カーテンを開けると、そこには抜けるような青空が広がっていた。

昨夜、Lyftのドライバーが教えてくれた「ストックヤード」を目指すことにした。ここは世界最大級の牛の取引所だ。ホテルから約7km、再びLyftを呼び、15分ほどで目的地へ到着した。

到着して驚いたのは、そのスケール感である。築地や豊洲のような市場を想像していたが、眼前に広がるのは果てしない大地。日本では決して見ることのない巨大なトラックが次々と到着し、中には大量の牛がひしめき合っている。
残念ながら、月・火の早朝に行われる競りには間に合わなかったが、それでも光景は圧巻であった。

そこには、フィクションではない「本物」のカウボーイたちがいた。馬に跨り、巧みに牛を追い立てる。

観光客の姿など皆無。完全なアウェイの中、一人のカウボーイが声をかけてきた。
「日本人がこんなところで何をしているんだい?」
「ステーキを食べに来たんだ」
そう答えると、彼は豪快に爆笑した。
ストックヤードの中にはレストランもある。


これぞアメリカ、これぞ本場。一口運べば、力強い肉の旨みとジューシーな脂が広がる。食後は近くのショップで、ズラリと並ぶ乗馬グッズを眺め、カウボーイ文化の奥行きを肌で感じた。

ダウンタウンへ戻り、夕方の街を散策する。ふと目に留まったのは、街の至る所に置かれた電動キックボードだ。日本では「Luup」が知られているが、ここアメリカでは「Lime」が市民の足として完全に定着している。
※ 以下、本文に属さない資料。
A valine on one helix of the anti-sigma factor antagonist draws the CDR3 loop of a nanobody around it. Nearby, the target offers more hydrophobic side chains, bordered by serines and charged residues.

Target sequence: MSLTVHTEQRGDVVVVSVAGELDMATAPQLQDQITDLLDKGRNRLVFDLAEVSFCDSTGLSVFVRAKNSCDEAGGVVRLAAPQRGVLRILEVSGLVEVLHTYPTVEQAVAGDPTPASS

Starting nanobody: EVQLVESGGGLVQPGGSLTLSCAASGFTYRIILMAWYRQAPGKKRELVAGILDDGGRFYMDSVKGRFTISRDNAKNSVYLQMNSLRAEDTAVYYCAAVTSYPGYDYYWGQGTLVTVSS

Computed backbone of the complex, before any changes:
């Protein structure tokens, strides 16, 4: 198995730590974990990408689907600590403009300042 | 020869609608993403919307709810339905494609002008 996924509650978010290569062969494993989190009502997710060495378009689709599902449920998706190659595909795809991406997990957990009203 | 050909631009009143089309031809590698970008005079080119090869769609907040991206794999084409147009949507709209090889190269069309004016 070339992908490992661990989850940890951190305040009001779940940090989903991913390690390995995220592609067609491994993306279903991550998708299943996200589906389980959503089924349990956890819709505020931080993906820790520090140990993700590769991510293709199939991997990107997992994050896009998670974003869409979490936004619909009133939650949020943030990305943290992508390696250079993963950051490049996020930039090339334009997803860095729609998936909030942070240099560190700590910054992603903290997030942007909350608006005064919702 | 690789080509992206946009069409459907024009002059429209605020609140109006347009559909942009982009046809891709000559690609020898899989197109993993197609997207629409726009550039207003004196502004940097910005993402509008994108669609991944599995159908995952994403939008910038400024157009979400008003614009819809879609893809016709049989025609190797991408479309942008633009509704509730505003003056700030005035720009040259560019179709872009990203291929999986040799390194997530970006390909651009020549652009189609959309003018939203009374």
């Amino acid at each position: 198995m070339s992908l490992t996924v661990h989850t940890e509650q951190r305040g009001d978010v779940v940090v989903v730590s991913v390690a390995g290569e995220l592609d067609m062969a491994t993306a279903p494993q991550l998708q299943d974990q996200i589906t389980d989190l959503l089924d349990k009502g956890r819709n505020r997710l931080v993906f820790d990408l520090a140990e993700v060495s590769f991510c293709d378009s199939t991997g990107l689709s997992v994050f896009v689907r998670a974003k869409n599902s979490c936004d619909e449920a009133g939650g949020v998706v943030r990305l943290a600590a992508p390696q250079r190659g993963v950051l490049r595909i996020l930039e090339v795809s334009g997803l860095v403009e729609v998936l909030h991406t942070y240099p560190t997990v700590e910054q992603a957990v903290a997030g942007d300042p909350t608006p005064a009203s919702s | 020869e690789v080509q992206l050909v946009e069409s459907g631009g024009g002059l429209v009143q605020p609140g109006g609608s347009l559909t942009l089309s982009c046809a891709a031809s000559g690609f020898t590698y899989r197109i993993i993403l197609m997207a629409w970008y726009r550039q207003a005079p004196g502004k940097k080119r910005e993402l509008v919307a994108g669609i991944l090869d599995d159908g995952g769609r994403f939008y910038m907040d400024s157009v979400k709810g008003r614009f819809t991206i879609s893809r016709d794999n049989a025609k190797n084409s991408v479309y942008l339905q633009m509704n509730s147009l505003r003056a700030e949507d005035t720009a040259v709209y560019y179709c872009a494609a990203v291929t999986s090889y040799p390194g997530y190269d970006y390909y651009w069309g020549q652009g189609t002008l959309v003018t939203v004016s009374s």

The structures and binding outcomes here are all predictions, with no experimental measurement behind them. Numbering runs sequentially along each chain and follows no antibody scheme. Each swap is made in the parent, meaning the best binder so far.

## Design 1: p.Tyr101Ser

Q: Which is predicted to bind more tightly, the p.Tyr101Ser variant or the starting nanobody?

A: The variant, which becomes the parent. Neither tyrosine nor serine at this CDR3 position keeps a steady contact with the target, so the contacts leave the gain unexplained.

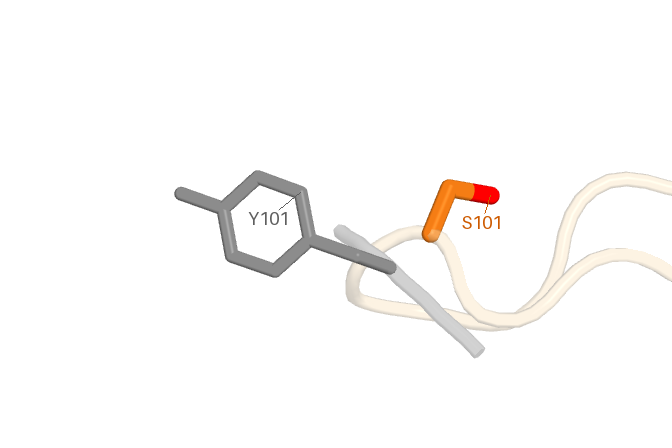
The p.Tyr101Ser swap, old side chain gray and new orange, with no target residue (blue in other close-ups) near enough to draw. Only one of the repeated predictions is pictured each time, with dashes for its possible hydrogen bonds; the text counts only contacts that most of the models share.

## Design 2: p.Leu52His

アプリでQRコードを読み取り、数分で手続き完了。アメリカの交通ルールを画面上で確認し、風を切って走り出す。目的地は、Googleマップで見つけた地元の小規模スーパー「OKC MARKET」だ。

私は、どこにでもある大手チェーンよりも、その土地の生活感が滲み出る店を好む。店内には日本でも馴染みのある菓子と並び、見たこともないアルコールが並ぶ。
ここで、自分用と友人への土産を買い込む。さらに、日本では個人輸入でしか手に入らない「過酸化水素入り」の歯磨き粉も確保した。
レジの青年は、アルコールを購入した私にID提示を求めつつ、フレンドリーに問いかけてきた。「なぜわざわざ日本から、オクラホマへ?」
最後には「よい旅を」と送り出してくれた。その温かさに、旅の醍醐味を感じずにはいられない。

再びLimeに乗り、ダウンタウンの喧騒へ。バスケットコートが街に溶け込み、信号機の表記一つとっても「異国」を感じさせる。
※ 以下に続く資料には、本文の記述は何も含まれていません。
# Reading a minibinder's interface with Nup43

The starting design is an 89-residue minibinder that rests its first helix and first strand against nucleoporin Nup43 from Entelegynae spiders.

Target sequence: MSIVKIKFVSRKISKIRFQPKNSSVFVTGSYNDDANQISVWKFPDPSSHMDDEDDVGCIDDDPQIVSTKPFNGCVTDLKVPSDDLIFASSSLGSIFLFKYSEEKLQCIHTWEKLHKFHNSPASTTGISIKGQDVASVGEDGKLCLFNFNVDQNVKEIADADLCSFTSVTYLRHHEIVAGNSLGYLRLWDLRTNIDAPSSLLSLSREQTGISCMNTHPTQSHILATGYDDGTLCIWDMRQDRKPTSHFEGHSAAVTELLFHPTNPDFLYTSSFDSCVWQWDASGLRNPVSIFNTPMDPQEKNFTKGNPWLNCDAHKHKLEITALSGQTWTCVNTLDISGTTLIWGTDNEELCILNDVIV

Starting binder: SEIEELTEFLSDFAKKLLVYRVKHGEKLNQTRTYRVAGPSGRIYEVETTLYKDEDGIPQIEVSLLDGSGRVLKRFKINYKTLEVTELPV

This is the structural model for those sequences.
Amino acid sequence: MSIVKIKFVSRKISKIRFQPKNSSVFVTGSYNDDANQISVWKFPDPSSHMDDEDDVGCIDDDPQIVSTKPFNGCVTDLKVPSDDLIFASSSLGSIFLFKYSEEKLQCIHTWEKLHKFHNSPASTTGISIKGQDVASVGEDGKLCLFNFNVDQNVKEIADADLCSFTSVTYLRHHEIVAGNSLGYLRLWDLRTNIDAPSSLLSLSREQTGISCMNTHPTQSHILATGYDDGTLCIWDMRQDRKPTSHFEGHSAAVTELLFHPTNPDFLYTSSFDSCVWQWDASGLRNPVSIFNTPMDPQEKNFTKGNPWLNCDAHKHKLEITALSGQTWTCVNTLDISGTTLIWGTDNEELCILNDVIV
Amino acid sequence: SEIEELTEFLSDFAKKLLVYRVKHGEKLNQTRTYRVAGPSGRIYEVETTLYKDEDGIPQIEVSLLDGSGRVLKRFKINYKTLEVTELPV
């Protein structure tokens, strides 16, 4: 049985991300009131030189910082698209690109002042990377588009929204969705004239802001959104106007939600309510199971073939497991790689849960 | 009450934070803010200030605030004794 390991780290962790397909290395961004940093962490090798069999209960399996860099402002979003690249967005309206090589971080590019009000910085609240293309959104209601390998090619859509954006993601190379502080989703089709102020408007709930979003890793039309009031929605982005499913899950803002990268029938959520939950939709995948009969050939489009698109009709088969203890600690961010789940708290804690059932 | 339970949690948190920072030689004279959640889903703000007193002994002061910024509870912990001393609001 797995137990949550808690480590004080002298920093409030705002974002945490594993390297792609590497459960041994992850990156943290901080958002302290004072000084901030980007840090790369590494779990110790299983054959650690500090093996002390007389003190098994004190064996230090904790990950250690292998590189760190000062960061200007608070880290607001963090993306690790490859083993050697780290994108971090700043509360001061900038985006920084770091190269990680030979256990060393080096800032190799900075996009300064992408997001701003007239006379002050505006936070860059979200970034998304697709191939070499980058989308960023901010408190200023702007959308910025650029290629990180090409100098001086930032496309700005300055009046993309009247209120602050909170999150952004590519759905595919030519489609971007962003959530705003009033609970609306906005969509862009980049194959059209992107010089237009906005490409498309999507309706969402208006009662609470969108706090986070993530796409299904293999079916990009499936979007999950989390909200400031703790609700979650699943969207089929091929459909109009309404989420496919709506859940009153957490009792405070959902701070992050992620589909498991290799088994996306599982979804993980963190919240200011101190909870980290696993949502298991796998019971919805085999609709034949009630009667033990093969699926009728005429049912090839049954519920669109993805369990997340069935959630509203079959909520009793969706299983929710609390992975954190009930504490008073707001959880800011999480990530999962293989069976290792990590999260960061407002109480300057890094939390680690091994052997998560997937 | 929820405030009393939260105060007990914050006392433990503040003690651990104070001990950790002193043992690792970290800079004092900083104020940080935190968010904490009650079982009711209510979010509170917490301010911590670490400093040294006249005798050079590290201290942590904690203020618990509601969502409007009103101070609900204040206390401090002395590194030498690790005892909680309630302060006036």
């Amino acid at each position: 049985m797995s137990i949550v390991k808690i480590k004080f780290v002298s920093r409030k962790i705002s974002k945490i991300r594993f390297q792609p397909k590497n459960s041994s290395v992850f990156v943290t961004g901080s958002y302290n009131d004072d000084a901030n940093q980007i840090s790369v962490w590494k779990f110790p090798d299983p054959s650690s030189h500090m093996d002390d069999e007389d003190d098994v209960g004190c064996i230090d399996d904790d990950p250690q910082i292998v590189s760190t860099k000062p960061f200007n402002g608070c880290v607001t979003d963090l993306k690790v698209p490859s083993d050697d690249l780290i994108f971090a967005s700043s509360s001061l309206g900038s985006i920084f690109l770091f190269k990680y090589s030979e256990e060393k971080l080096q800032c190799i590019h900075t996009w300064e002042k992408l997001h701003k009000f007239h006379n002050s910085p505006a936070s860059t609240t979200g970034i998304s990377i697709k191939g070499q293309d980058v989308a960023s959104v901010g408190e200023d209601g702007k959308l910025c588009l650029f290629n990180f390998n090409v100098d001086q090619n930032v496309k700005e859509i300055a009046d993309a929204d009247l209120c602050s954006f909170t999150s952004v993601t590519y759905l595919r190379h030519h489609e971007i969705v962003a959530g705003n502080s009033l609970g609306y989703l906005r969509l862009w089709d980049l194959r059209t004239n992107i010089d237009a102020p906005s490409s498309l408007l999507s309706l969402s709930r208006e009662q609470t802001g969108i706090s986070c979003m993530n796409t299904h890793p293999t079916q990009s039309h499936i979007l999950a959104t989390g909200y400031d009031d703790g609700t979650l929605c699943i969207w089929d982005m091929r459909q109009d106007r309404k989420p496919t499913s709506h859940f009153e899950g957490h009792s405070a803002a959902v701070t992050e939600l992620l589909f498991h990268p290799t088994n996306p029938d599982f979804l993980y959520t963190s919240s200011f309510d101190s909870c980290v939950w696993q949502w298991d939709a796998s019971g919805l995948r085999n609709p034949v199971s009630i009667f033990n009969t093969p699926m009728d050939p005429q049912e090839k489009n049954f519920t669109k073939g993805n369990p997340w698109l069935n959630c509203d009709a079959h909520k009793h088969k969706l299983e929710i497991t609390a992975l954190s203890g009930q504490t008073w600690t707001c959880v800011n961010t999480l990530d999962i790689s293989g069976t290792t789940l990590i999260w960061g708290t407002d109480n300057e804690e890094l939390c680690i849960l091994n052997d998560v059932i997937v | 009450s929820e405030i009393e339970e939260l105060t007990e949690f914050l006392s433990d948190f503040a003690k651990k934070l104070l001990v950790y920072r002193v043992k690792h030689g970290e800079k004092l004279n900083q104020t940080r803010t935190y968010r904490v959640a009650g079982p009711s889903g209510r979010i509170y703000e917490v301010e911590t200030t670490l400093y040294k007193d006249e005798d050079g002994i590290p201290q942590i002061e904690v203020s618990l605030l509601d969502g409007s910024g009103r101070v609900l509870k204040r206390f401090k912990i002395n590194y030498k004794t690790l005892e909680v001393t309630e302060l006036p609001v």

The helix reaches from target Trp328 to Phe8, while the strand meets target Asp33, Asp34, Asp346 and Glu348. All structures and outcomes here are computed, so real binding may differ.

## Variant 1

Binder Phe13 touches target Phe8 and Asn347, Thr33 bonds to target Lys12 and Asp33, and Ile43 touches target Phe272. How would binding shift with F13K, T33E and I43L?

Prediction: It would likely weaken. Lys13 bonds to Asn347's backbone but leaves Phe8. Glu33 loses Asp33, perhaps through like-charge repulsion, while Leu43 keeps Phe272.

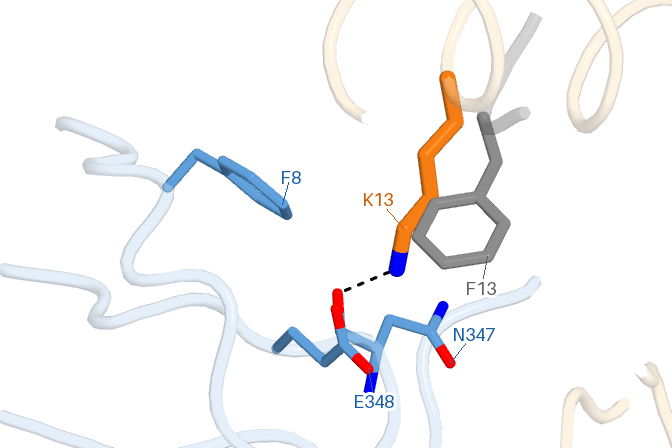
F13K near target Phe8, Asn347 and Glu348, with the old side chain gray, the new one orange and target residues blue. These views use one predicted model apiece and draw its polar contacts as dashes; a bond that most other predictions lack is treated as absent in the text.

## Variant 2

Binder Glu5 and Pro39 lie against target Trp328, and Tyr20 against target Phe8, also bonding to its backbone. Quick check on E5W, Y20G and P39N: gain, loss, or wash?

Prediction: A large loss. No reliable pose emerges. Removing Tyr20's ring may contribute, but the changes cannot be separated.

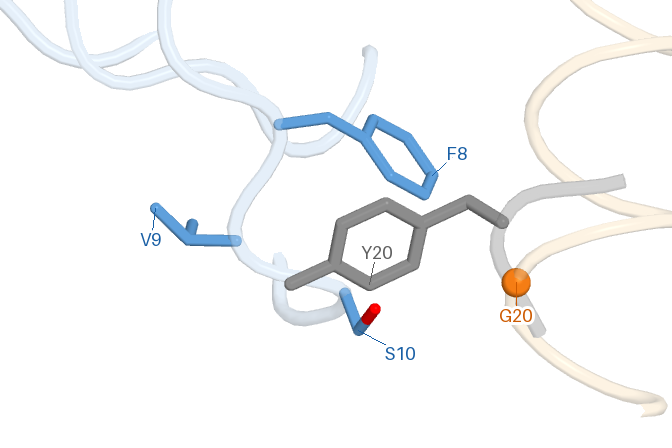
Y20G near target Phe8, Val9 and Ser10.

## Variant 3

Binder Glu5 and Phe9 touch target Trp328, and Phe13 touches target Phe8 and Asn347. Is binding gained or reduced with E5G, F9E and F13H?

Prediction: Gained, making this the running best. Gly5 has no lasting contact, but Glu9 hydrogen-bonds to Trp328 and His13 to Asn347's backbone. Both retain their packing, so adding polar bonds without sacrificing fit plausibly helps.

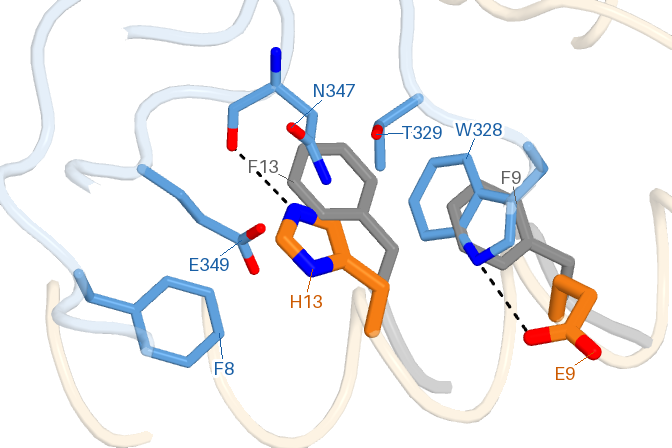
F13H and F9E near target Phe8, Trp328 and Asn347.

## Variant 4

夜は、かつての倉庫街を再開発した観光拠点「ブリックタウン」へ。
まずは「YUCATAN TACO STAND」で本格的なメキシコ料理に舌鼓を打つ。テキサスに隣接するこの地では、ラテン文化の香りが色濃く残っている。


2軒目は「Whiskey Chicks」というバーへ。店内ではNBAのライブ中継が流れ、客たちが一喜一憂している。スポーツを肴にビールを飲む。これこそがアメリカの夜だ。


22時を過ぎても、ブリックタウンは多くの人で賑わっていた。オクラホマは静かな地方都市だと思っていたが、それは大きな誤解であった。ここには、確かな活気と温かさがある。
心身ともにオクラホマの空気に馴染んできた。いよいよ次は、この旅のメインイベントが幕を開ける。